Whenever the word audit is used it usually causes some anxiety.  This is especially true with some physicians who feel keeping up with the latest coding changes and still trying to manage a busy patient schedule can be an impossible task.  At MTBC, our coders have to continually educate to stay abreast of new coding changes.  If you do not have access to coding resources an audit of your current coding practices could be very beneficial.  To maximize the benefit of a coding audit a physician should have a representative sampling of his or her work.  For primary care physicians, the focus will be mainly on E & M encounters but if the physician is doing additional diagnostics or procedures in the office it is important to include these in the review.  Many specialists will also include diagnostics and procedures in the encounters that are audited in addition to their E & M encounters.  To get a good review, all documentation relating to the encounter needs to be included in the audit, including office notes and op reports when appropriate.

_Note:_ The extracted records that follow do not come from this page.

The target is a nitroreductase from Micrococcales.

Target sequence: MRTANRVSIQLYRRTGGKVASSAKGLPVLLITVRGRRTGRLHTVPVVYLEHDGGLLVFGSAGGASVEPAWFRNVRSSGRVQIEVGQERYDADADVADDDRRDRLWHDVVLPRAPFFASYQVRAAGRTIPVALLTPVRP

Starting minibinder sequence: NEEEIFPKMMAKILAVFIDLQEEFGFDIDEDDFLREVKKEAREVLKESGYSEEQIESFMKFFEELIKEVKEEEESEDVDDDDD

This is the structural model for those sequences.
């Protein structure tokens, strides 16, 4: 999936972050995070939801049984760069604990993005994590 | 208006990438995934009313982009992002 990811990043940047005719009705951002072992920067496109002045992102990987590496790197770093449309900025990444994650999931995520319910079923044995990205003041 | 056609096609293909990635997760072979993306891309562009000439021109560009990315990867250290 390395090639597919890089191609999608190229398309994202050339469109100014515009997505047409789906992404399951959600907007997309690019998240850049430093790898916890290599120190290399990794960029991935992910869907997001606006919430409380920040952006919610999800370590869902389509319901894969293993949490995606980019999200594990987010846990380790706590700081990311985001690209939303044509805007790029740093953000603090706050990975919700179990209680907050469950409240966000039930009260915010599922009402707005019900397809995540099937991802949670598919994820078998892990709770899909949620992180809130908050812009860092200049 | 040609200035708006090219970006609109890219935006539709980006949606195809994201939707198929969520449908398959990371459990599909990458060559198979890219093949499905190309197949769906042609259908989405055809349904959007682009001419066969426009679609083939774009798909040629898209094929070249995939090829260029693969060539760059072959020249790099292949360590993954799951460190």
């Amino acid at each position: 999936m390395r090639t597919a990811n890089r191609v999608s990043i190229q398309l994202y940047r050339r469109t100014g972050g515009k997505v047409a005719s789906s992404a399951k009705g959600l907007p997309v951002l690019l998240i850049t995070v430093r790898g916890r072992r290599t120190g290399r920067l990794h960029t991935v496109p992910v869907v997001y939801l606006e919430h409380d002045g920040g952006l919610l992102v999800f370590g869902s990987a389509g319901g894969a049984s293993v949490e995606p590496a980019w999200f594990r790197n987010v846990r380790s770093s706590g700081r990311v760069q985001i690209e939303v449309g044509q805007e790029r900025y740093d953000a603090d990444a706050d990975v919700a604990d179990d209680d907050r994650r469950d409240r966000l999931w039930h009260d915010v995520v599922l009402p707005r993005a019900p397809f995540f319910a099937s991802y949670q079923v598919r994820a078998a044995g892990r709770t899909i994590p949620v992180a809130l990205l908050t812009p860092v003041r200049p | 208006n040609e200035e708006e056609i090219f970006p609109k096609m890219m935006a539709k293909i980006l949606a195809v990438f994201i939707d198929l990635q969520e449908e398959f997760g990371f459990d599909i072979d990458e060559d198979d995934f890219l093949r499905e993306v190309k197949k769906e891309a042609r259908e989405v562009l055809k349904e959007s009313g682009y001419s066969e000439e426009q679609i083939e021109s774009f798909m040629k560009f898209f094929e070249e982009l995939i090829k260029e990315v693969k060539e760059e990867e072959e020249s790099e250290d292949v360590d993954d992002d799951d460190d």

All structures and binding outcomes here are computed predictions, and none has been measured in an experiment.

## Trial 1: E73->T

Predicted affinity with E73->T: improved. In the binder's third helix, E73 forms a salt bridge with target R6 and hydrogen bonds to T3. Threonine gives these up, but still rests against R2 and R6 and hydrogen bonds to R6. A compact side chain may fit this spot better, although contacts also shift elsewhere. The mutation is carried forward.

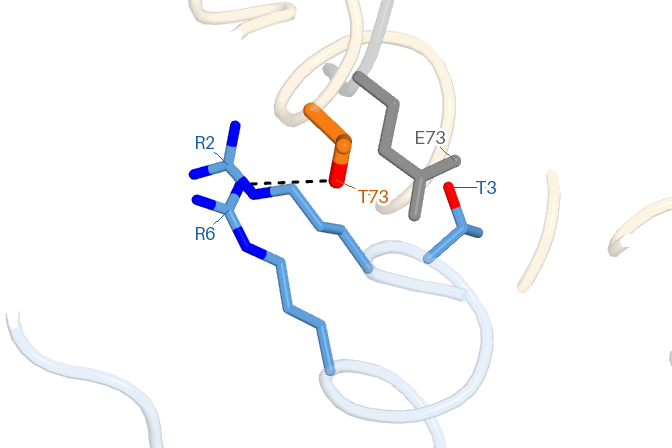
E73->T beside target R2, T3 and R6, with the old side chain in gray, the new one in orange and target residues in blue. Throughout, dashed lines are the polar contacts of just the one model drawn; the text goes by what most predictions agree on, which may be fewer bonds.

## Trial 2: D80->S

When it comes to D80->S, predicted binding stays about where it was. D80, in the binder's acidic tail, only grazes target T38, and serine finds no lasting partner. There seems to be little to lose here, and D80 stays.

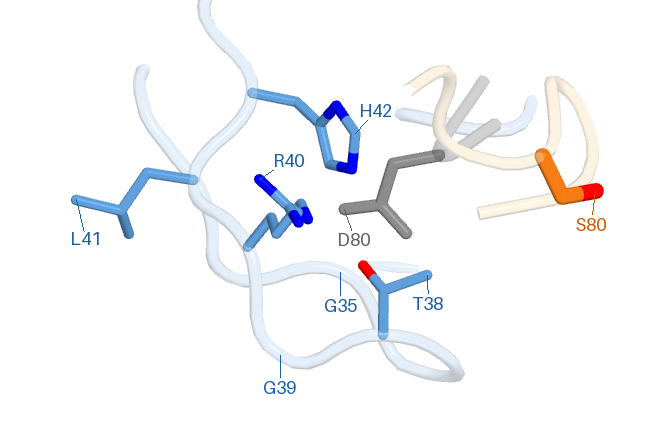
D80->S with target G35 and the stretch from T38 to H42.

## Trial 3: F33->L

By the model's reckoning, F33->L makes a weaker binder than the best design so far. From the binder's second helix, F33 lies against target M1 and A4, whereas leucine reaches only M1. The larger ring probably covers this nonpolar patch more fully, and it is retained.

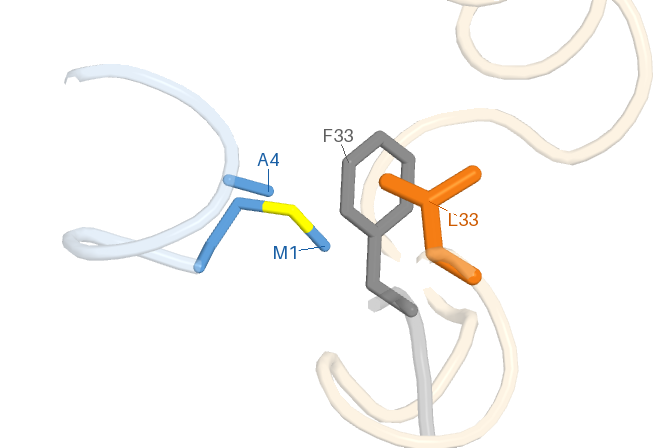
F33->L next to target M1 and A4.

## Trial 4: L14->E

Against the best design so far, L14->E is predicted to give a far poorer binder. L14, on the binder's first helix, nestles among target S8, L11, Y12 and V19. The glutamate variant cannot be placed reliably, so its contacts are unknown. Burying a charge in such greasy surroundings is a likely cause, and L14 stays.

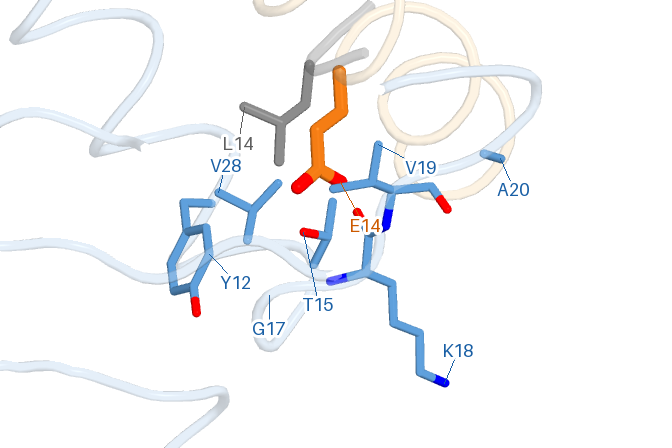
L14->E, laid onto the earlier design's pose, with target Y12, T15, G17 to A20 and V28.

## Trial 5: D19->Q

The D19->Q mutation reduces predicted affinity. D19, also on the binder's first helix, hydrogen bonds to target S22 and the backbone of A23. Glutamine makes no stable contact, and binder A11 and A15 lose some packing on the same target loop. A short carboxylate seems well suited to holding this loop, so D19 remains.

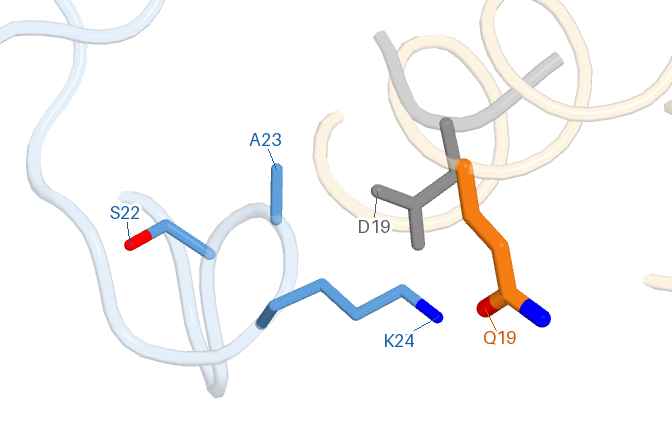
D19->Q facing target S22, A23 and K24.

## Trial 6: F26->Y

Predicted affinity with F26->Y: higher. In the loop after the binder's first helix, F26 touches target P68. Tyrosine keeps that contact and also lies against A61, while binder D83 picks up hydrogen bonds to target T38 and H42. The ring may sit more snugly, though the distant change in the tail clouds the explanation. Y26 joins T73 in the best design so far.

Although gathering a good sample of encounters with supporting documentation is critical to a good audit, the real benefit is in the review.  To maximize the outcome of the audit the physician will want to set aside uninterrupted time to review and discuss the findings with the auditor.  Reviewing the patient encounters in detail allows the physician to understand the auditor’s coding rationale and how the provider’s coding compares to other providers.  Much of our coding reviews are focused on the supporting documentation.  Issues with documentation or the verbiage used to document often leads to down coding an encounter.  The review process is invaluable as an educational tool to address these types of opportunities.  Reviewing examples of issues and solutions will greatly improve your coding.  Conducting your review as a group of providers can also provide additional benefit as more encounters are reviewed addressing scenarios that may not have been included in one providers encounter sample.  Reviewing as a group also helps the providers discuss opportunities to standardize encounter documentation and discuss any office changes that may enhance the documentation function.

As CMS increases its frequency of RAC audits, providers can use an internal audit to address coding issues in advance and hopefully avoid future RAC audit repercussions.  Accurate coding is worth the time and effort.  Taking steps now to identify and correct coding issues through an audit will optimize reimbursement and help minimize issues that may result from a future RAC audit.